Waki Waltari

The Roman by Mika Waltari

“I have shown you a way to make your life easier,” said Seneca, “but your yourself prefer an honorable death, and I cannot think that you are choosing wrongly. Let us both show equally great strength in the moment of parting.”

He hurriedly bade the centurion open their veins with a quick slash, so that Paulina would have no time to change her mind.

But Nero had nothing against Paulina. He had expressly ordered her to be spared, for he usually tried to avoid unnecessary cruelty in his sentences for his own reputation’s sake. The centurion was forced to obey Seneca because of his position, but he was careful not to injure Paulina’s tendons or artery when he cut her arm.

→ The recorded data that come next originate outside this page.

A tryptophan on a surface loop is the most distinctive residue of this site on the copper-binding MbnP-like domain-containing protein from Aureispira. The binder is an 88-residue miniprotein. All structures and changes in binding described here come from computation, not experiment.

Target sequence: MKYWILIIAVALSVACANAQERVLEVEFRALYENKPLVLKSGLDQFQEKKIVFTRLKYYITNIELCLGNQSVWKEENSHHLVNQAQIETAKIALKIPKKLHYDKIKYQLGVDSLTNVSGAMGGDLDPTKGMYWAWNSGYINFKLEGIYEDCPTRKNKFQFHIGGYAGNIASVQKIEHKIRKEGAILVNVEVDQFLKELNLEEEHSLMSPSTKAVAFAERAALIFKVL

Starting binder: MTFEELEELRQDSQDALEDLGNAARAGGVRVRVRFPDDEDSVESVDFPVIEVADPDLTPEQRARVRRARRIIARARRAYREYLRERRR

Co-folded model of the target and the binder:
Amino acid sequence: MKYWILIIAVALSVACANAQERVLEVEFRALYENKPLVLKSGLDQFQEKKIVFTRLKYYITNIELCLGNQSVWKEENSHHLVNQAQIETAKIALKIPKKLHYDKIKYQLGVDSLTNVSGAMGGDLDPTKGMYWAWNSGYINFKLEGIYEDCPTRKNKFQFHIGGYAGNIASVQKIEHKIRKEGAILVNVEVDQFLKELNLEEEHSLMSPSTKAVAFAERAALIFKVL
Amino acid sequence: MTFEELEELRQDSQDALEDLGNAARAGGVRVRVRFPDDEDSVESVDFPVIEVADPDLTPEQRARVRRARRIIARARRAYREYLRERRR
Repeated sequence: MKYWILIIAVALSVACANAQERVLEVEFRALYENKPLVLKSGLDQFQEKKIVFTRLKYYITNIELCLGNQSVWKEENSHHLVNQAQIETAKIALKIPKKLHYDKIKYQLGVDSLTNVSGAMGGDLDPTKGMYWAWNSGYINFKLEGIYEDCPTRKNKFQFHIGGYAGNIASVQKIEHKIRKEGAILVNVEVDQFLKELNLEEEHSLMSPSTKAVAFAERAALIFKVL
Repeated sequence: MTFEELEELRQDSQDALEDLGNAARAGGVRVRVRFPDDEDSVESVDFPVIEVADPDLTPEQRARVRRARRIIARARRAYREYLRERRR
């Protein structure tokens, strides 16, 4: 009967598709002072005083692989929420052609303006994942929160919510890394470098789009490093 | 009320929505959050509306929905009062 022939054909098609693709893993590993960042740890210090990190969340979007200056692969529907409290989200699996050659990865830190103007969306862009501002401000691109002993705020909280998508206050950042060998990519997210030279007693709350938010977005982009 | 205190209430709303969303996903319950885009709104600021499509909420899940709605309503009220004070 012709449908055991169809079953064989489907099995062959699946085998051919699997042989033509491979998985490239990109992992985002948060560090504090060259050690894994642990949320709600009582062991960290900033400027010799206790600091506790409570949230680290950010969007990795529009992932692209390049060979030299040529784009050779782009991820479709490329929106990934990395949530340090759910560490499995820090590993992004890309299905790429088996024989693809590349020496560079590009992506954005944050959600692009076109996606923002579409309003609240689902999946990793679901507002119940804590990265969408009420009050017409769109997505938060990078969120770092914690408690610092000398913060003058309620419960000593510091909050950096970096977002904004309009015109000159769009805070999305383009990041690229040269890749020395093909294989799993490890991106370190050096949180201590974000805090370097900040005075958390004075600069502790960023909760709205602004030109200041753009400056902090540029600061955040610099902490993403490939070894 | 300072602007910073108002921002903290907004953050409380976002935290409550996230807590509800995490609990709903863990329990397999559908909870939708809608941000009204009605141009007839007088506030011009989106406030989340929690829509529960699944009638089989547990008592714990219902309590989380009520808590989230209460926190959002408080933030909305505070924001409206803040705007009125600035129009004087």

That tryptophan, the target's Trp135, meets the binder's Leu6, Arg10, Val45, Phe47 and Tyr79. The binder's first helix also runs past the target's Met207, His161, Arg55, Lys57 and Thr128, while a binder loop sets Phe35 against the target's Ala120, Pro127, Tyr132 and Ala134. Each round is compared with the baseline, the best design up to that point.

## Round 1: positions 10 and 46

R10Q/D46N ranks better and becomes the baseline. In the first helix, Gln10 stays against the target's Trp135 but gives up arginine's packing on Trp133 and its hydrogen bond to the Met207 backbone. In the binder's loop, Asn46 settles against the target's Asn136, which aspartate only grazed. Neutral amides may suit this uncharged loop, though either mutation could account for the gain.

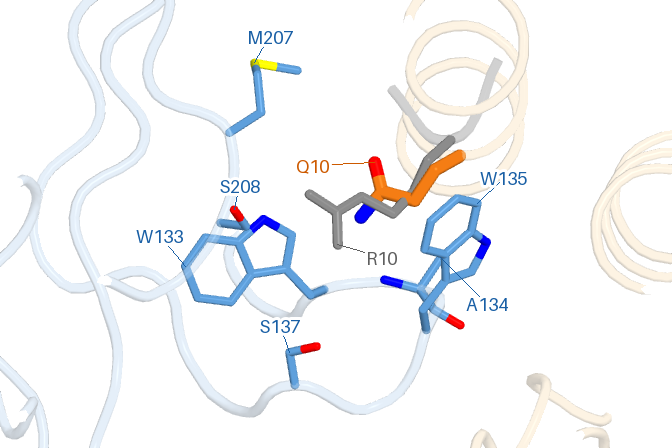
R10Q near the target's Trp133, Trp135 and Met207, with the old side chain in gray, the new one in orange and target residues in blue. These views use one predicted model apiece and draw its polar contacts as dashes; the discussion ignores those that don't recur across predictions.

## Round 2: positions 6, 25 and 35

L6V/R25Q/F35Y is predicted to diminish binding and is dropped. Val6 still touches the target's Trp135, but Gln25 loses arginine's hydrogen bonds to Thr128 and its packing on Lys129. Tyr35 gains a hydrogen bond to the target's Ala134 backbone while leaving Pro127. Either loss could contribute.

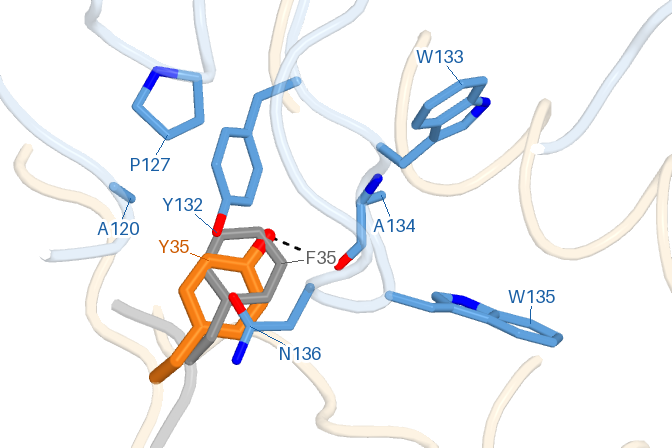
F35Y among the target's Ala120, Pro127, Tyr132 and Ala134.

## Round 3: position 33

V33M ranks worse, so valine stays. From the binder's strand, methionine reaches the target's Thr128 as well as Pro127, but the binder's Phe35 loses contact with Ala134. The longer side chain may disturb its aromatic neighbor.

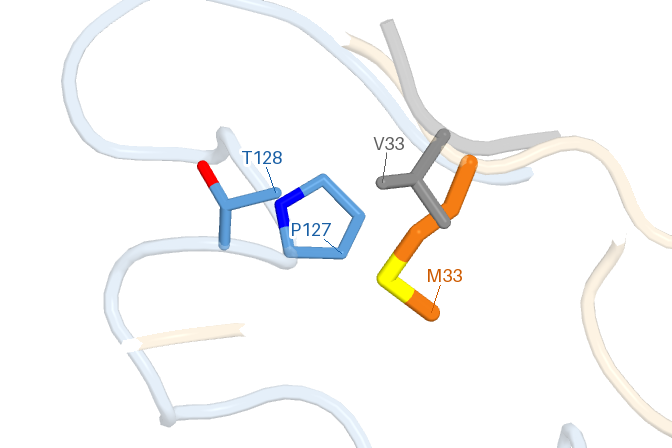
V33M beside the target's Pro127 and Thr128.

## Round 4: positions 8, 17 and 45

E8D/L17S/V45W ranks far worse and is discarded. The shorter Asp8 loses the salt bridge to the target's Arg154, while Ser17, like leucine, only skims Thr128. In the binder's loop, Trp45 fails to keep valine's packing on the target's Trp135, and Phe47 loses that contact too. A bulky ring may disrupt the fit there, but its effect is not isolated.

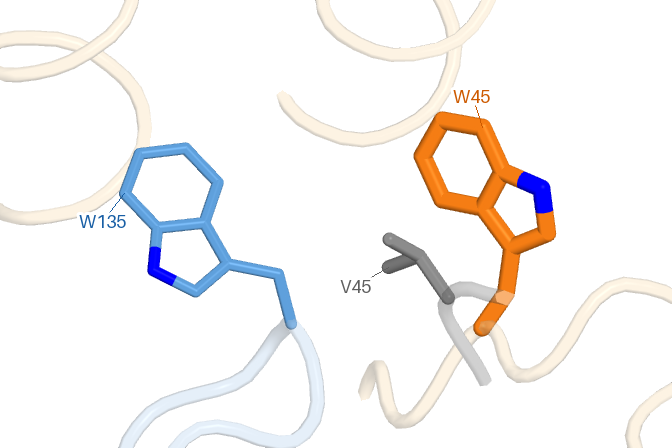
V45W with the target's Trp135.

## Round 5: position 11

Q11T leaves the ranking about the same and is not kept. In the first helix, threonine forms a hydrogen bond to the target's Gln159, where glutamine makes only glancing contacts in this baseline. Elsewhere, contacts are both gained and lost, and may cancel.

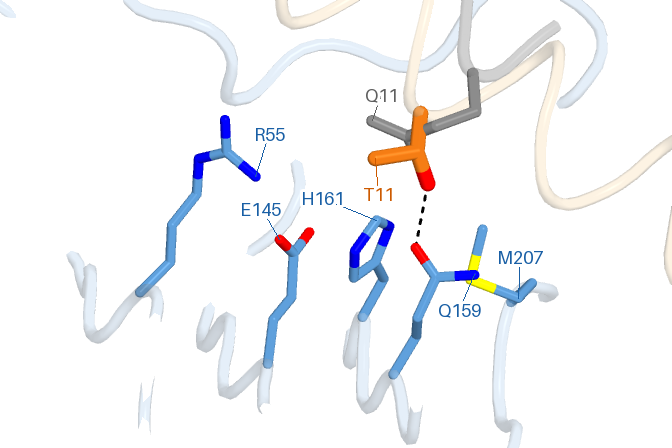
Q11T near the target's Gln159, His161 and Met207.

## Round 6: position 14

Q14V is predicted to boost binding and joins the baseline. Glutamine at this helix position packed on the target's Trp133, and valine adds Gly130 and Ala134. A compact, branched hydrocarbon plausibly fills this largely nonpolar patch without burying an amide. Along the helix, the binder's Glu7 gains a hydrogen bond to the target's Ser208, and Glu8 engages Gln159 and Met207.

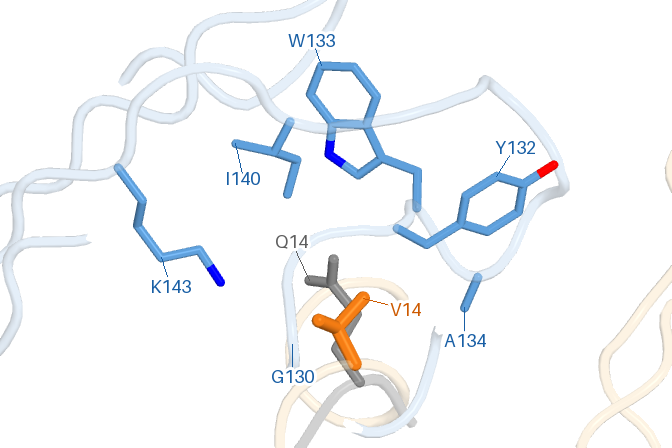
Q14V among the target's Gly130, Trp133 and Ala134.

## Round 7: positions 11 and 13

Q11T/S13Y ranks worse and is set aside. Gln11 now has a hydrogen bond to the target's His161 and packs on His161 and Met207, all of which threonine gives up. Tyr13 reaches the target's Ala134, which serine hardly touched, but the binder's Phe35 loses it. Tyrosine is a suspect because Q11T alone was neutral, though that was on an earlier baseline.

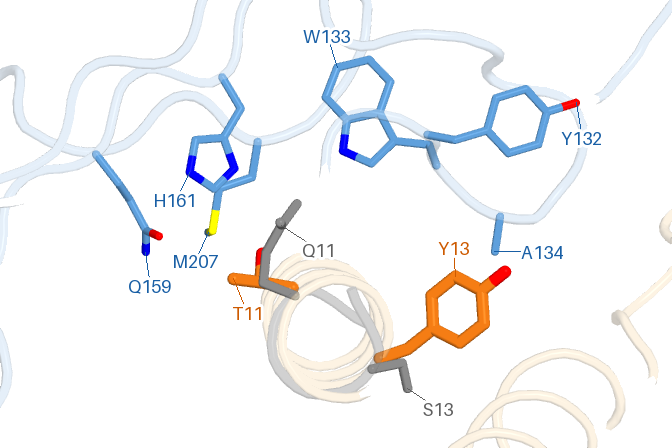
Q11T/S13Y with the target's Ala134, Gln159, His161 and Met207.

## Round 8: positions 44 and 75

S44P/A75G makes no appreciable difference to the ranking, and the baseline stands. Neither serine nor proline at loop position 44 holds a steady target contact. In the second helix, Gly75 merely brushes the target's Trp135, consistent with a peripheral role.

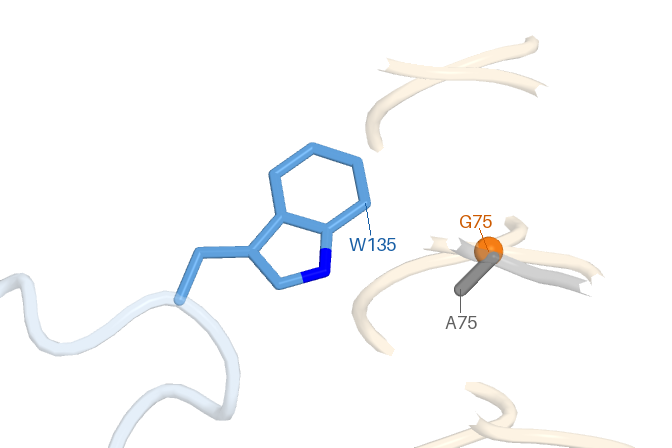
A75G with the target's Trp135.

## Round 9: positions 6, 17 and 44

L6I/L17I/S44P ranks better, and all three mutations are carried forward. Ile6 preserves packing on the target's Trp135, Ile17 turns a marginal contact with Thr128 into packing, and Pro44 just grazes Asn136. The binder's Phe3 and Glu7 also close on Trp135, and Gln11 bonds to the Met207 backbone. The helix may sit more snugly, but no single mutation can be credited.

Seneca’s body was sufficiently weakened by age and his diet that his blood flowed sluggishly. He did not get into a hot bath as he should have done, but just dictated some corrections to his collected writings to his scribe. When Paulina disturbed him with her weeping, he asked her impatiendy to go into the next room, justifying himself by saying that he did not wish to weaken Paulina’s steadfastness by letting her see how much he was suffering.

In the room next door, on the soldier’s commands, Seneca’s slaves immediately bandaged Paulina’s wrists and stopped the bleeding. Paulina made no objections. So the boundless conceit of an author saved Paulina’s life.

Like many Stoics, Seneca was afraid of physical pain, so he asked his personal physician for some numbing poison such as the Athenians had given Socrates. Perhaps Seneca wished posterity to remember him as an equal to Socrates. When he had finished dictating and the centurion had begun to become impatient, he at last went to his hot bath and then to the household steam bath which was filled with so much steam that he was suffocated. His body was quietly cremated without ceremonies, as he had ordained, making a virtue of a necessity. Nero would never have permitted a public funeral for fear of demonstrations.

Thanks to the centurion, Paulina lived on for many years. She grew as pale as a ghost and it was said that she was secretly converted to Christianity. I am telling you what I have heard. I myself had no desire to get in touch with this grief-stricken widow, and any sensible person will know the reason why. It was not until after her death that I had my freedman’s publishing house take over Seneca’s collected works.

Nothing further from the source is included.